> [REQUIREMENT]
In your copy, reproduce each entry exactly and include no picture.

+===+

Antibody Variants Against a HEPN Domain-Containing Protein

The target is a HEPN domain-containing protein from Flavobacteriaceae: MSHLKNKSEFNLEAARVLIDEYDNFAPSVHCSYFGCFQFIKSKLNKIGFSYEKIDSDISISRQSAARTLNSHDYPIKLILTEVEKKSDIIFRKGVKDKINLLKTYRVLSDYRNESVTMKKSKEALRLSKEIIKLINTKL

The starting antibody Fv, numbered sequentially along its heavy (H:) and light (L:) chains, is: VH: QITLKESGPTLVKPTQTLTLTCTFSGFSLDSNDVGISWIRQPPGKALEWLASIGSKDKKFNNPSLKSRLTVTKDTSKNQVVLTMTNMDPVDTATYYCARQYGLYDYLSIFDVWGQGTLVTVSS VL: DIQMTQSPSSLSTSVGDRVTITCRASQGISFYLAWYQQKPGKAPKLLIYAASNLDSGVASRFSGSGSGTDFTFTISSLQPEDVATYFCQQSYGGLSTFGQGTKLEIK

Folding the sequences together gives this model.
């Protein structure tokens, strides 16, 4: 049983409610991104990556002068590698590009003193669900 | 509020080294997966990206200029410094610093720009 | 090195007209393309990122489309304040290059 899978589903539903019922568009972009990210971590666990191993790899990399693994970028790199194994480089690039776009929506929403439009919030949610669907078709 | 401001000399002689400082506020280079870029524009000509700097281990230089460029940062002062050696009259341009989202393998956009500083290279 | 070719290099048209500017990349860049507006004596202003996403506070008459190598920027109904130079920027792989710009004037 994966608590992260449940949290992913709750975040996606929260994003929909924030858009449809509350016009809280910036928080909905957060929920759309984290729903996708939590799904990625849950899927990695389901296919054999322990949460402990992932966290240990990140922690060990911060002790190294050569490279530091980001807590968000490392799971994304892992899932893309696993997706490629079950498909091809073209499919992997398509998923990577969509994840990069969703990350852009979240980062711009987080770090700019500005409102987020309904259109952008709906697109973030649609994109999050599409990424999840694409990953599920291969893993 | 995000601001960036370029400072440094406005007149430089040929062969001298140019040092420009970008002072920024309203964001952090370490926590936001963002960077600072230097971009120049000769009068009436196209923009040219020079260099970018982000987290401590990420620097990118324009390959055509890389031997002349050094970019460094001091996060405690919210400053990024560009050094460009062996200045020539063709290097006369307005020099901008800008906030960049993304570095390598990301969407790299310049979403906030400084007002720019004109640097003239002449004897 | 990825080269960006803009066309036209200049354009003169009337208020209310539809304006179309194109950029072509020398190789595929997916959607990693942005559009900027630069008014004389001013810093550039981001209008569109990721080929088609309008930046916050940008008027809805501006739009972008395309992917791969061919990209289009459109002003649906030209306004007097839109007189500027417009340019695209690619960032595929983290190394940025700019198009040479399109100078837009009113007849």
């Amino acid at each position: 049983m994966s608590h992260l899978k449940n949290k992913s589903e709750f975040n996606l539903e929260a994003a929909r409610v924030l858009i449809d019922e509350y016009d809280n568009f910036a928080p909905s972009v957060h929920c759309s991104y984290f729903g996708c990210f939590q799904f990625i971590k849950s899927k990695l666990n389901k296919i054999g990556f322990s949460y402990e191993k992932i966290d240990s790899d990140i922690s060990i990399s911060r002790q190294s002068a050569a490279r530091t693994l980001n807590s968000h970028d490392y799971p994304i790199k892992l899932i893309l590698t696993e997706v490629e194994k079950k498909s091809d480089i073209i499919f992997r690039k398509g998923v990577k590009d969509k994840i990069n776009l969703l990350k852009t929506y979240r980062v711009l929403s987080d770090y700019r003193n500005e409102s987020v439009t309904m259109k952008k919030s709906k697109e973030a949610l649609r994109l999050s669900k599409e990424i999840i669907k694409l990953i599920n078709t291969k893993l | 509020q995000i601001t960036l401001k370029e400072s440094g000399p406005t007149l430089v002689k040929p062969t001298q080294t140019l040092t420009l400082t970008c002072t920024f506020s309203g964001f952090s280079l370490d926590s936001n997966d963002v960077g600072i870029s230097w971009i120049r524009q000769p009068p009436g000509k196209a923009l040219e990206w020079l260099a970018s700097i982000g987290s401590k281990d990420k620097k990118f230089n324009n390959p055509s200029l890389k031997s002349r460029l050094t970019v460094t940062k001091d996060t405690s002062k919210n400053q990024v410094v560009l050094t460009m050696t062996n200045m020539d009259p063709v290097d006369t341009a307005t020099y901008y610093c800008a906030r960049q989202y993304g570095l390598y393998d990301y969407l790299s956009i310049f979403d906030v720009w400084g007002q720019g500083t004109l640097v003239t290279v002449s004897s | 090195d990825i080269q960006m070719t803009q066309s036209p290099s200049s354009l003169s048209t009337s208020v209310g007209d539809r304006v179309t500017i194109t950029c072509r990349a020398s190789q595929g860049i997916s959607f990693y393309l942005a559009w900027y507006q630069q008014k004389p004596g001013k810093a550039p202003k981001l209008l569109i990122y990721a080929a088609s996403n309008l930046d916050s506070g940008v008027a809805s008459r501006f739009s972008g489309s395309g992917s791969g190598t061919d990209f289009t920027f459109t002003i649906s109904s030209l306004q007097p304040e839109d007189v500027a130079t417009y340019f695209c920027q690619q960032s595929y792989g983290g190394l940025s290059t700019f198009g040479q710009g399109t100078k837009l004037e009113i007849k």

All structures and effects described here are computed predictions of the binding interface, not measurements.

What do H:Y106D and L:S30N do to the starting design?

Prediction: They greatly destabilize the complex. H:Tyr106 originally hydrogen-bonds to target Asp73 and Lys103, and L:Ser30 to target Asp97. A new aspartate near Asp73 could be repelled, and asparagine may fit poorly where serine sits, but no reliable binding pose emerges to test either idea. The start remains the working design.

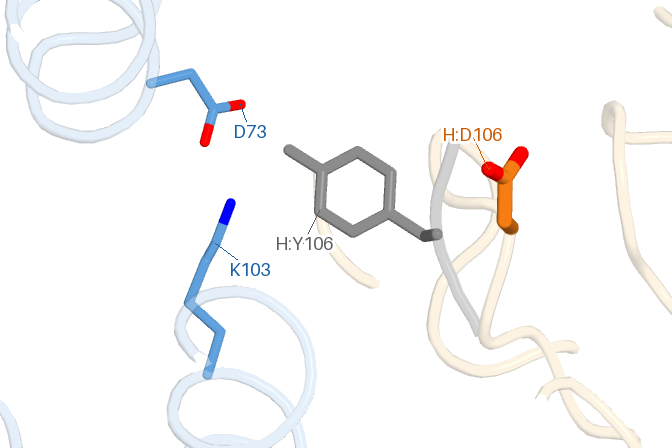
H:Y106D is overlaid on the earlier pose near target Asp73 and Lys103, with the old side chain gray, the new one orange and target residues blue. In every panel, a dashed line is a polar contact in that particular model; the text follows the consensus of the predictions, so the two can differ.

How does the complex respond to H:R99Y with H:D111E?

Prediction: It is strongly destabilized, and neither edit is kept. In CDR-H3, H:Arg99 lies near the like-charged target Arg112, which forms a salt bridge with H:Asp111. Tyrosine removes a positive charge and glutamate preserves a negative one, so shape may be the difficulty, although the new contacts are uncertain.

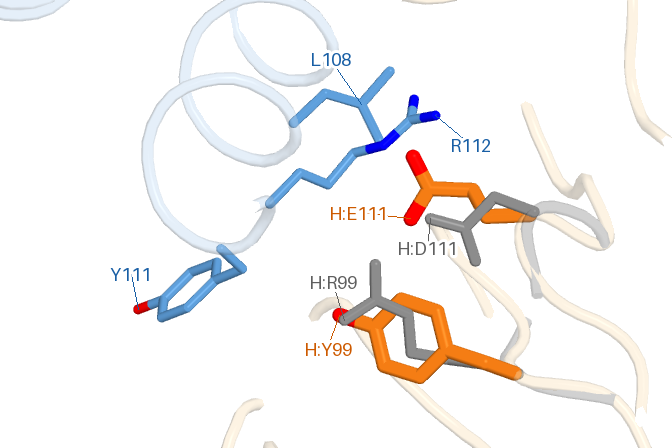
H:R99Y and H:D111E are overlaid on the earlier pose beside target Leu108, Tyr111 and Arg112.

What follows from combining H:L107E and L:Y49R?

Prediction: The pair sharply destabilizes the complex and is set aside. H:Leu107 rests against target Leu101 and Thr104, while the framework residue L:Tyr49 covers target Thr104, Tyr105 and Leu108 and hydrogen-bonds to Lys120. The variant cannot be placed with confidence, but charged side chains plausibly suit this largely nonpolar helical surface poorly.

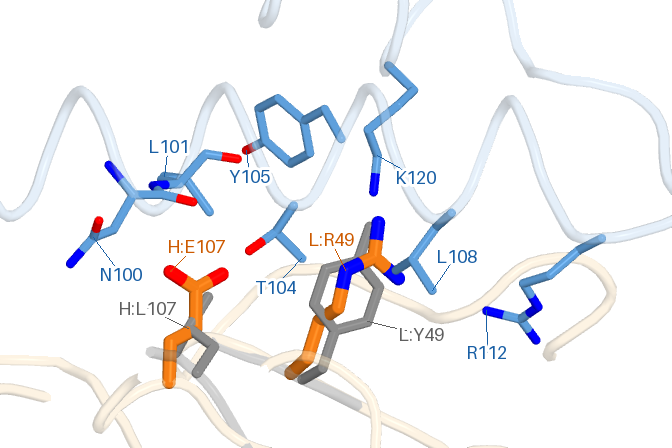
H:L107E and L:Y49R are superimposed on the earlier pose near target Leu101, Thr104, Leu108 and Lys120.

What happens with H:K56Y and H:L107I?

+===+

> [TASK RESPONSE]
Antibody Variants Against a HEPN Domain-Containing Protein

The target is a HEPN domain-containing protein from Flavobacteriaceae: MSHLKNKSEFNLEAARVLIDEYDNFAPSVHCSYFGCFQFIKSKLNKIGFSYEKIDSDISISRQSAARTLNSHDYPIKLILTEVEKKSDIIFRKGVKDKINLLKTYRVLSDYRNESVTMKKSKEALRLSKEIIKLINTKL

The starting antibody Fv, numbered sequentially along its heavy (H:) and light (L:) chains, is: VH: QITLKESGPTLVKPTQTLTLTCTFSGFSLDSNDVGISWIRQPPGKALEWLASIGSKDKKFNNPSLKSRLTVTKDTSKNQVVLTMTNMDPVDTATYYCARQYGLYDYLSIFDVWGQGTLVTVSS VL: DIQMTQSPSSLSTSVGDRVTITCRASQGISFYLAWYQQKPGKAPKLLIYAASNLDSGVASRFSGSGSGTDFTFTISSLQPEDVATYFCQQSYGGLSTFGQGTKLEIK

Folding the sequences together gives this model.
């Protein structure tokens, strides 16, 4: 049983409610991104990556002068590698590009003193669900 | 509020080294997966990206200029410094610093720009 | 090195007209393309990122489309304040290059 899978589903539903019922568009972009990210971590666990191993790899990399693994970028790199194994480089690039776009929506929403439009919030949610669907078709 | 401001000399002689400082506020280079870029524009000509700097281990230089460029940062002062050696009259341009989202393998956009500083290279 | 070719290099048209500017990349860049507006004596202003996403506070008459190598920027109904130079920027792989710009004037 994966608590992260449940949290992913709750975040996606929260994003929909924030858009449809509350016009809280910036928080909905957060929920759309984290729903996708939590799904990625849950899927990695389901296919054999322990949460402990992932966290240990990140922690060990911060002790190294050569490279530091980001807590968000490392799971994304892992899932893309696993997706490629079950498909091809073209499919992997398509998923990577969509994840990069969703990350852009979240980062711009987080770090700019500005409102987020309904259109952008709906697109973030649609994109999050599409990424999840694409990953599920291969893993 | 995000601001960036370029400072440094406005007149430089040929062969001298140019040092420009970008002072920024309203964001952090370490926590936001963002960077600072230097971009120049000769009068009436196209923009040219020079260099970018982000987290401590990420620097990118324009390959055509890389031997002349050094970019460094001091996060405690919210400053990024560009050094460009062996200045020539063709290097006369307005020099901008800008906030960049993304570095390598990301969407790299310049979403906030400084007002720019004109640097003239002449004897 | 990825080269960006803009066309036209200049354009003169009337208020209310539809304006179309194109950029072509020398190789595929997916959607990693942005559009900027630069008014004389001013810093550039981001209008569109990721080929088609309008930046916050940008008027809805501006739009972008395309992917791969061919990209289009459109002003649906030209306004007097839109007189500027417009340019695209690619960032595929983290190394940025700019198009040479399109100078837009009113007849």
């Amino acid at each position: 049983m994966s608590h992260l899978k449940n949290k992913s589903e709750f975040n996606l539903e929260a994003a929909r409610v924030l858009i449809d019922e509350y016009d809280n568009f910036a928080p909905s972009v957060h929920c759309s991104y984290f729903g996708c990210f939590q799904f990625i971590k849950s899927k990695l666990n389901k296919i054999g990556f322990s949460y402990e191993k992932i966290d240990s790899d990140i922690s060990i990399s911060r002790q190294s002068a050569a490279r530091t693994l980001n807590s968000h970028d490392y799971p994304i790199k892992l899932i893309l590698t696993e997706v490629e194994k079950k498909s091809d480089i073209i499919f992997r690039k398509g998923v990577k590009d969509k994840i990069n776009l969703l990350k852009t929506y979240r980062v711009l929403s987080d770090y700019r003193n500005e409102s987020v439009t309904m259109k952008k919030s709906k697109e973030a949610l649609r994109l999050s669900k599409e990424i999840i669907k694409l990953i599920n078709t291969k893993l | 509020q995000i601001t960036l401001k370029e400072s440094g000399p406005t007149l430089v002689k040929p062969t001298q080294t140019l040092t420009l400082t970008c002072t920024f506020s309203g964001f952090s280079l370490d926590s936001n997966d963002v960077g600072i870029s230097w971009i120049r524009q000769p009068p009436g000509k196209a923009l040219e990206w020079l260099a970018s700097i982000g987290s401590k281990d990420k620097k990118f230089n324009n390959p055509s200029l890389k031997s002349r460029l050094t970019v460094t940062k001091d996060t405690s002062k919210n400053q990024v410094v560009l050094t460009m050696t062996n200045m020539d009259p063709v290097d006369t341009a307005t020099y901008y610093c800008a906030r960049q989202y993304g570095l390598y393998d990301y969407l790299s956009i310049f979403d906030v720009w400084g007002q720019g500083t004109l640097v003239t290279v002449s004897s | 090195d990825i080269q960006m070719t803009q066309s036209p290099s200049s354009l003169s048209t009337s208020v209310g007209d539809r304006v179309t500017i194109t950029c072509r990349a020398s190789q595929g860049i997916s959607f990693y393309l942005a559009w900027y507006q630069q008014k004389p004596g001013k810093a550039p202003k981001l209008l569109i990122y990721a080929a088609s996403n309008l930046d916050s506070g940008v008027a809805s008459r501006f739009s972008g489309s395309g992917s791969g190598t061919d990209f289009t920027f459109t002003i649906s109904s030209l306004q007097p304040e839109d007189v500027a130079t417009y340019f695209c920027q690619q960032s595929y792989g983290g190394l940025s290059t700019f198009g040479q710009g399109t100078k837009l004037e009113i007849k």

All structures and effects described here are computed predictions of the binding interface, not measurements.

What do H:Y106D and L:S30N do to the starting design?

Prediction: They greatly destabilize the complex. H:Tyr106 originally hydrogen-bonds to target Asp73 and Lys103, and L:Ser30 to target Asp97. A new aspartate near Asp73 could be repelled, and asparagine may fit poorly where serine sits, but no reliable binding pose emerges to test either idea. The start remains the working design.

H:Y106D is overlaid on the earlier pose near target Asp73 and Lys103, with the old side chain gray, the new one orange and target residues blue. In every panel, a dashed line is a polar contact in that particular model; the text follows the consensus of the predictions, so the two can differ.

How does the complex respond to H:R99Y with H:D111E?

Prediction: It is strongly destabilized, and neither edit is kept. In CDR-H3, H:Arg99 lies near the like-charged target Arg112, which forms a salt bridge with H:Asp111. Tyrosine removes a positive charge and glutamate preserves a negative one, so shape may be the difficulty, although the new contacts are uncertain.

H:R99Y and H:D111E are overlaid on the earlier pose beside target Leu108, Tyr111 and Arg112.

What follows from combining H:L107E and L:Y49R?

Prediction: The pair sharply destabilizes the complex and is set aside. H:Leu107 rests against target Leu101 and Thr104, while the framework residue L:Tyr49 covers target Thr104, Tyr105 and Leu108 and hydrogen-bonds to Lys120. The variant cannot be placed with confidence, but charged side chains plausibly suit this largely nonpolar helical surface poorly.

H:L107E and L:Y49R are superimposed on the earlier pose near target Leu101, Thr104, Leu108 and Lys120.

What happens with H:K56Y and H:L107I?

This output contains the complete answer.